**Exercise instructions**
Where does the word "packs" appear in the entries below? Copy each line that holds it.

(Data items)

____________

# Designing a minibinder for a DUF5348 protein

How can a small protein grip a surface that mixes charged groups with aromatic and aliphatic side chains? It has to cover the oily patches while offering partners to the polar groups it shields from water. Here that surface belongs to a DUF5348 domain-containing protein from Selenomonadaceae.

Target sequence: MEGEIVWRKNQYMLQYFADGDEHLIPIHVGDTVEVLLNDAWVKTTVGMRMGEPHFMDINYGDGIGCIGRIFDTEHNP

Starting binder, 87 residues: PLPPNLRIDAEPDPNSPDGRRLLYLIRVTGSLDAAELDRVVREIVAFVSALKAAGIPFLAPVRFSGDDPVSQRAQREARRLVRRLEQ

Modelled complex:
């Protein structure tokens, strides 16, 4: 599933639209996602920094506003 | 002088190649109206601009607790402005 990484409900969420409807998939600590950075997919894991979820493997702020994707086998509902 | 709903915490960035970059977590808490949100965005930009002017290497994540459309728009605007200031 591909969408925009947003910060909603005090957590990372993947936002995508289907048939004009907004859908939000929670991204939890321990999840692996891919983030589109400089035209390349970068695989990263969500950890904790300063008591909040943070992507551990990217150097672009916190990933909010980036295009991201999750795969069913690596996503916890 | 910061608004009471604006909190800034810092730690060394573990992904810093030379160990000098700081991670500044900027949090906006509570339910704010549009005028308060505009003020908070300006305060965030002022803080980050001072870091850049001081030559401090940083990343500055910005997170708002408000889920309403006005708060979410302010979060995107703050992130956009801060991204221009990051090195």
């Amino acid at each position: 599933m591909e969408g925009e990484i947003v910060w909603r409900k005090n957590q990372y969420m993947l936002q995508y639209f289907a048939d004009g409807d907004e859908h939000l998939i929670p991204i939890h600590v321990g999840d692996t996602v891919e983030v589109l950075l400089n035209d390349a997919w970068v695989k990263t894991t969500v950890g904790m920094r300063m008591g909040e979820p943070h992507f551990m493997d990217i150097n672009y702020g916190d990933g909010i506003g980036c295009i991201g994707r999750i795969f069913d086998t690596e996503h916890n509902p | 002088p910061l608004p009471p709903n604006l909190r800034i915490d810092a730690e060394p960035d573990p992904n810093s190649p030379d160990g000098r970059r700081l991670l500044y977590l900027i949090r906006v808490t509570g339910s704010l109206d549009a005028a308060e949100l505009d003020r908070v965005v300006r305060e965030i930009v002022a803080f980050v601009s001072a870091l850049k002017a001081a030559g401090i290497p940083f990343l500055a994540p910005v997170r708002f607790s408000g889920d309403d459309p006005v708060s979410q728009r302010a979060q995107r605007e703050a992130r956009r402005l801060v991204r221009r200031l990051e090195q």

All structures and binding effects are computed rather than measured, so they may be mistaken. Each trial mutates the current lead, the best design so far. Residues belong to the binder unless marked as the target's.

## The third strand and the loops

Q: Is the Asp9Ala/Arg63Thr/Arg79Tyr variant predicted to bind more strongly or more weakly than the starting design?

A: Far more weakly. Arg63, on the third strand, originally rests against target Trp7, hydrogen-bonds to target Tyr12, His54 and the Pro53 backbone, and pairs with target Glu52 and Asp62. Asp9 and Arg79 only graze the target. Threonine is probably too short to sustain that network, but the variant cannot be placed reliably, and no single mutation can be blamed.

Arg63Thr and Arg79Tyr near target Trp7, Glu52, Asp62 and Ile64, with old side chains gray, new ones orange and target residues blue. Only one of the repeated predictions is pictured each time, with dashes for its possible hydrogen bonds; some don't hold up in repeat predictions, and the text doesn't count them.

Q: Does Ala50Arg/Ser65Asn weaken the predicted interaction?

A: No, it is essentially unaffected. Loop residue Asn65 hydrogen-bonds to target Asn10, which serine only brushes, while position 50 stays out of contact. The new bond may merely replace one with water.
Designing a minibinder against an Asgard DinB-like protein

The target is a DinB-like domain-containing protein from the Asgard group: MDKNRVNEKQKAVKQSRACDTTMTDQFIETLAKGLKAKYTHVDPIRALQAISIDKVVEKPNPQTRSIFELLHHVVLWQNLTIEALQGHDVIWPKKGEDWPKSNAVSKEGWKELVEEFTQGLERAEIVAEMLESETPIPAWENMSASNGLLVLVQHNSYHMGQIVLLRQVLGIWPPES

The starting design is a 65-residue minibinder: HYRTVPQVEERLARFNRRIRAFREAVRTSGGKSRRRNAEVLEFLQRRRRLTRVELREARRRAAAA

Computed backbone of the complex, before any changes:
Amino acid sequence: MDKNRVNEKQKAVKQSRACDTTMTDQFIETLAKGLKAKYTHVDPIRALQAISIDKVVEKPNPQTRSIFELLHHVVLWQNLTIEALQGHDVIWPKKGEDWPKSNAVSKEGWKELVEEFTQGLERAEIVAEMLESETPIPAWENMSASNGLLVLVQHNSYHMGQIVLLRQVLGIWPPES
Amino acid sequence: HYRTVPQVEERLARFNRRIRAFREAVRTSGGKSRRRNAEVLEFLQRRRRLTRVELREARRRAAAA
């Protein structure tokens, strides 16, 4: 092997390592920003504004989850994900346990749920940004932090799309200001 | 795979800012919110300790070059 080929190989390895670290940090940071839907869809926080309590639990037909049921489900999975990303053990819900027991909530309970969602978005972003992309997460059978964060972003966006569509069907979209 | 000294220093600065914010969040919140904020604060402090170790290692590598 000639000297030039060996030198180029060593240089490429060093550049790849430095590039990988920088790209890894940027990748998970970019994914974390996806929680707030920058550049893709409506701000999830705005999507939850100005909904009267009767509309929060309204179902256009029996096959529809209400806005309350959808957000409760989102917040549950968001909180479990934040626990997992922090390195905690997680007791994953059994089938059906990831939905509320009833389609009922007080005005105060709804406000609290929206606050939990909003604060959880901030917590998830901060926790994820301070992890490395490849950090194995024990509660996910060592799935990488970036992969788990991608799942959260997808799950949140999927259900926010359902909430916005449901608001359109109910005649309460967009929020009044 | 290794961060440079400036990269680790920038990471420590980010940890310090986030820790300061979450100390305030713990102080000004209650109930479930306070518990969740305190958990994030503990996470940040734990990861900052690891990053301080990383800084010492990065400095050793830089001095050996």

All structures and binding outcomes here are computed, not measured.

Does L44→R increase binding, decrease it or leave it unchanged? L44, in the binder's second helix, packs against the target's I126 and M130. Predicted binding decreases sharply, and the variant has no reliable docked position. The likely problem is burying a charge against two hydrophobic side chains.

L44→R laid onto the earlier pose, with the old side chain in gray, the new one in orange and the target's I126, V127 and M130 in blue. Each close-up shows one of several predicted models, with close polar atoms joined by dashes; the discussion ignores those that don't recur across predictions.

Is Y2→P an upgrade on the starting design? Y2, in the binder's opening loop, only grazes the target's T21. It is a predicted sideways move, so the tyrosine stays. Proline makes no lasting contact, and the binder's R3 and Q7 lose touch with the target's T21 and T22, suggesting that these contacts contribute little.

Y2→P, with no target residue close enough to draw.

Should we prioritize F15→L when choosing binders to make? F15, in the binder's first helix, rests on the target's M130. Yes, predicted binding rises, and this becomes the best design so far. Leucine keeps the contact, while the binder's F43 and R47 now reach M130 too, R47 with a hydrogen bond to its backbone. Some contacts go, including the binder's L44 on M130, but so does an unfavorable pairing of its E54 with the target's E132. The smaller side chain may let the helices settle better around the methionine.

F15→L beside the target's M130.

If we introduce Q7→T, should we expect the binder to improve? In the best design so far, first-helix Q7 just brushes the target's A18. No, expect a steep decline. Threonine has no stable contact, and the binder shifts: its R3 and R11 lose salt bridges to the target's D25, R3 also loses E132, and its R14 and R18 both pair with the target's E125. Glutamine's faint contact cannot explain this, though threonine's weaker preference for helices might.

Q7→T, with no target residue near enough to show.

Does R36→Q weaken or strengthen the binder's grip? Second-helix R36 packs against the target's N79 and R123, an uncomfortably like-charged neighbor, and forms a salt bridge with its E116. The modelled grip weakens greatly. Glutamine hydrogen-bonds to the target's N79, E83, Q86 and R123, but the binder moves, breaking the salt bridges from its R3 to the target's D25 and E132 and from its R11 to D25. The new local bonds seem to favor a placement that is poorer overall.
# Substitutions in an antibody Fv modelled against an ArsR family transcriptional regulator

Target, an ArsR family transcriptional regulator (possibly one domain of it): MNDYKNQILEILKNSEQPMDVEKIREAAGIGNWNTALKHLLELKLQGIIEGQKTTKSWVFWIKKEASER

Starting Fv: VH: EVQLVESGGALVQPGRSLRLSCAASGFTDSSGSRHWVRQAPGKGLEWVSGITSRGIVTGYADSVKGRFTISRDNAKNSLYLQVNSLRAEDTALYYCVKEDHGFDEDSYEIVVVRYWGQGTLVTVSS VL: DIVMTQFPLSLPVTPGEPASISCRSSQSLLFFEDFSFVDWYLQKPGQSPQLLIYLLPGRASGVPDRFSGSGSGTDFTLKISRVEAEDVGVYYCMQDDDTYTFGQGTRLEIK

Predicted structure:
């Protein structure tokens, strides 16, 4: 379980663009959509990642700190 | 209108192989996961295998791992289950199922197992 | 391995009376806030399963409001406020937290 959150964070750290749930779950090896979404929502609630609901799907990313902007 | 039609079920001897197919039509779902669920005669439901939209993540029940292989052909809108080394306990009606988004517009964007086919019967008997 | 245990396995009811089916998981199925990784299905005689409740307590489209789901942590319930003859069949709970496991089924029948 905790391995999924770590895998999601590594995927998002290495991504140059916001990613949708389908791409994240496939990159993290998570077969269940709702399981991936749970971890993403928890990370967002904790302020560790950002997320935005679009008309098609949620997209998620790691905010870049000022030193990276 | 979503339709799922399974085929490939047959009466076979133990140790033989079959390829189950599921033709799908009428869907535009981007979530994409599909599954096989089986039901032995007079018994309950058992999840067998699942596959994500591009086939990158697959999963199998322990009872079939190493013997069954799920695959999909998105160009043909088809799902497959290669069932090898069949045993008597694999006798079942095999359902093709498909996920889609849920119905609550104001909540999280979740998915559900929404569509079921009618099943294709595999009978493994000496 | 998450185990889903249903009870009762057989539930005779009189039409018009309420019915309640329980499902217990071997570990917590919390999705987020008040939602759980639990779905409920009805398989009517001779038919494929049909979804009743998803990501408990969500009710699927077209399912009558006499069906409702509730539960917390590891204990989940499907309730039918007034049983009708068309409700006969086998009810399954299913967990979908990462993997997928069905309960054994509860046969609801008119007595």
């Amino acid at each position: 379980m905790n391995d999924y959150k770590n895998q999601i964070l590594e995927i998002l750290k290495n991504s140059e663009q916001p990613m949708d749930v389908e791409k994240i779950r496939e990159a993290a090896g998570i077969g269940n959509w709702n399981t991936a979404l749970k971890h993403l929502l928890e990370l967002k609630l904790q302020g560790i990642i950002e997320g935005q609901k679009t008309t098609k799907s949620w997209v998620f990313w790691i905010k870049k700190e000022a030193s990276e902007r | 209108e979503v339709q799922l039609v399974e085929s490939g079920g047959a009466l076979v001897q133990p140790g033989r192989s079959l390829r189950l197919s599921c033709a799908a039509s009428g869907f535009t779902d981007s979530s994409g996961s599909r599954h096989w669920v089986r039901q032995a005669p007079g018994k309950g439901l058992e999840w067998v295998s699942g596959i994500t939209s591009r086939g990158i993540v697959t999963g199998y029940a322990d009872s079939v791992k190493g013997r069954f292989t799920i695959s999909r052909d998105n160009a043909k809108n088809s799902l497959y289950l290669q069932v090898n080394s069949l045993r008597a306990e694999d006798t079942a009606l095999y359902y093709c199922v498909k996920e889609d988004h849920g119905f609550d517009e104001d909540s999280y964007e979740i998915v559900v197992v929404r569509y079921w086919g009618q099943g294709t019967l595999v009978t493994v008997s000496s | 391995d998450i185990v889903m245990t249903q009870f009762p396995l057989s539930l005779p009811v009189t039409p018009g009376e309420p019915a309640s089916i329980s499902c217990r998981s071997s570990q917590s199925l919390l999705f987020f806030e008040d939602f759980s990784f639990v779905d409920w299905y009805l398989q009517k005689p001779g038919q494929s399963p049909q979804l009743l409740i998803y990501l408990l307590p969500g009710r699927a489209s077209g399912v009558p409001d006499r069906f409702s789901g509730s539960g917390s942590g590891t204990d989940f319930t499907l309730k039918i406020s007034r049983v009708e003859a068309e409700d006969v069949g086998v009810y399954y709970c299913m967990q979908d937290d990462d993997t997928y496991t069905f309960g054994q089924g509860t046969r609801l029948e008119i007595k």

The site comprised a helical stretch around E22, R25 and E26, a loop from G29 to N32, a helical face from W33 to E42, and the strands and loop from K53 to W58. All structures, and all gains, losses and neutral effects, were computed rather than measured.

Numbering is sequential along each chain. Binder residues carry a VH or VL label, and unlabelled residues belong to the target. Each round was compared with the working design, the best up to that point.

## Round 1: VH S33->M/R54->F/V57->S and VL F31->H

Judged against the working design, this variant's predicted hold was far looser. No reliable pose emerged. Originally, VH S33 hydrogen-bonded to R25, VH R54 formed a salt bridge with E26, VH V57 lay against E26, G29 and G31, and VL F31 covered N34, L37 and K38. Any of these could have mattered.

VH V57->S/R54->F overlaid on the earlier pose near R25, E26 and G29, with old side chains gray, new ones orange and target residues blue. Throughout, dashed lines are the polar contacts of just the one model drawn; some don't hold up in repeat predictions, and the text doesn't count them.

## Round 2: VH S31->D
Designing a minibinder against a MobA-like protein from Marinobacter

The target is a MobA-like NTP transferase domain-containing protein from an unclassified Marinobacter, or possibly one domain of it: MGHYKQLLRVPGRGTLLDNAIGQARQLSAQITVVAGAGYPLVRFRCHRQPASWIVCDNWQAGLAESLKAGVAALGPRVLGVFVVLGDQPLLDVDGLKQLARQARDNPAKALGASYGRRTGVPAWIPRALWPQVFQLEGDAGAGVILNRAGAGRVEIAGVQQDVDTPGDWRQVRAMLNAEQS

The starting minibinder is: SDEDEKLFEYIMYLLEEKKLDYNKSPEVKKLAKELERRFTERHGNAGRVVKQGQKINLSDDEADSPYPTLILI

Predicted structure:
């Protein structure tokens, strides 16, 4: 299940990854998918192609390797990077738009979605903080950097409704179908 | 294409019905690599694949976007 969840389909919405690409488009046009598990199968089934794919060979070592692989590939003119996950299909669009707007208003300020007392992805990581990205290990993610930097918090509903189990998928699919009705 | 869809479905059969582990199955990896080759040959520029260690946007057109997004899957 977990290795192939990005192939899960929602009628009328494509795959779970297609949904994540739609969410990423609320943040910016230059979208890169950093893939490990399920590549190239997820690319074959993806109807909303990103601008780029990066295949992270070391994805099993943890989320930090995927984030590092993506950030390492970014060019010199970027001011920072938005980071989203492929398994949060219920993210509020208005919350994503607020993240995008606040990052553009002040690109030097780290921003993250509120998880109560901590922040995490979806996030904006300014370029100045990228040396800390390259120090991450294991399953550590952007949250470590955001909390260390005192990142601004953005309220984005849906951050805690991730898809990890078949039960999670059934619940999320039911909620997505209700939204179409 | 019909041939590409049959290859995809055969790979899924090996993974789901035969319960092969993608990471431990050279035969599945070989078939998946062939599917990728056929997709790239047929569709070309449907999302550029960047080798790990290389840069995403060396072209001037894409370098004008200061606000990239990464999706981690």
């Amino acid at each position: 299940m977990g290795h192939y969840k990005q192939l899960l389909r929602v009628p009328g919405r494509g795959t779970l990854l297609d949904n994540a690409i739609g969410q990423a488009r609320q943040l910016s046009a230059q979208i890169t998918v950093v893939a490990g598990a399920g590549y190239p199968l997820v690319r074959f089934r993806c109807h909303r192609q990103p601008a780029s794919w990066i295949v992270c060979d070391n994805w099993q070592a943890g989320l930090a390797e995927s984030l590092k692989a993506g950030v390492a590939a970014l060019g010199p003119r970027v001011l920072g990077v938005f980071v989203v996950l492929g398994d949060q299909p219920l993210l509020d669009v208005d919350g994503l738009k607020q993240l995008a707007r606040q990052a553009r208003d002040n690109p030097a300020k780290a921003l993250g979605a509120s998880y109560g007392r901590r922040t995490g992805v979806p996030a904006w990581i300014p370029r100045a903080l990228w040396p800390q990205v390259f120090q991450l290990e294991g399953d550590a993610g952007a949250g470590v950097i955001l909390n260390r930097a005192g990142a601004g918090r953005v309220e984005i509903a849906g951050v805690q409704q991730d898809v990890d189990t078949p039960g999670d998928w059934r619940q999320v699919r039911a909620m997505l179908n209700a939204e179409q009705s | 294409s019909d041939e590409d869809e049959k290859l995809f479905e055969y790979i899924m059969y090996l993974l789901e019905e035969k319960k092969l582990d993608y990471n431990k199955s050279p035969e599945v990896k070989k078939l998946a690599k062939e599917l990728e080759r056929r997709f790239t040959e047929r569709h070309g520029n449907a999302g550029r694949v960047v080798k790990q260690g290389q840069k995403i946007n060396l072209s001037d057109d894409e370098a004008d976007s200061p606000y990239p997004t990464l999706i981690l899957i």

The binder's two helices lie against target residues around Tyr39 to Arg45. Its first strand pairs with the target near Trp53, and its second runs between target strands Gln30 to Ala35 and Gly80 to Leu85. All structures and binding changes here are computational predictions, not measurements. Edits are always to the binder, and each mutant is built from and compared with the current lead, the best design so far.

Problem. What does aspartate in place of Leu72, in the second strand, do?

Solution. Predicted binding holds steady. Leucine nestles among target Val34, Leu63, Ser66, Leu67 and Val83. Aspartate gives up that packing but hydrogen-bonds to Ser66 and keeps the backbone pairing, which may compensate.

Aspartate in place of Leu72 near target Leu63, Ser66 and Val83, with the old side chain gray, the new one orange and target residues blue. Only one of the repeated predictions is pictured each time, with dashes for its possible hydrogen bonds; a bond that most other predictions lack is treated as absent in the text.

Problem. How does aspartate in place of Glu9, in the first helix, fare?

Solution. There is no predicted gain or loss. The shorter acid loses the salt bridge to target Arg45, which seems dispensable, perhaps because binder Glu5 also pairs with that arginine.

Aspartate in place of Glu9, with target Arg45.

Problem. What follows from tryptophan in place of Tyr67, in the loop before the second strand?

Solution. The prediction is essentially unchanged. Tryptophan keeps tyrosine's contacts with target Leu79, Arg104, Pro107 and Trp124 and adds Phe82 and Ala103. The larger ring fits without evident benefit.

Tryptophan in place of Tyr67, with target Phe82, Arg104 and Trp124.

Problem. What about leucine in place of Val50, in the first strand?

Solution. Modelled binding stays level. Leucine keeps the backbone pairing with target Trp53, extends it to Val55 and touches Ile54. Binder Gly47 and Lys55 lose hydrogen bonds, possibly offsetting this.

____________

**Answer section**
Does L44→R increase binding, decrease it or leave it unchanged? L44, in the binder's second helix, packs against the target's I126 and M130. Predicted binding decreases sharply, and the variant has no reliable docked position. The likely problem is burying a charge against two hydrophobic side chains.
Does R36→Q weaken or strengthen the binder's grip? Second-helix R36 packs against the target's N79 and R123, an uncomfortably like-charged neighbor, and forms a salt bridge with its E116. The modelled grip weakens greatly. Glutamine hydrogen-bonds to the target's N79, E83, Q86 and R123, but the binder moves, breaking the salt bridges from its R3 to the target's D25 and E132 and from its R11 to D25. The new local bonds seem to favor a placement that is poorer overall.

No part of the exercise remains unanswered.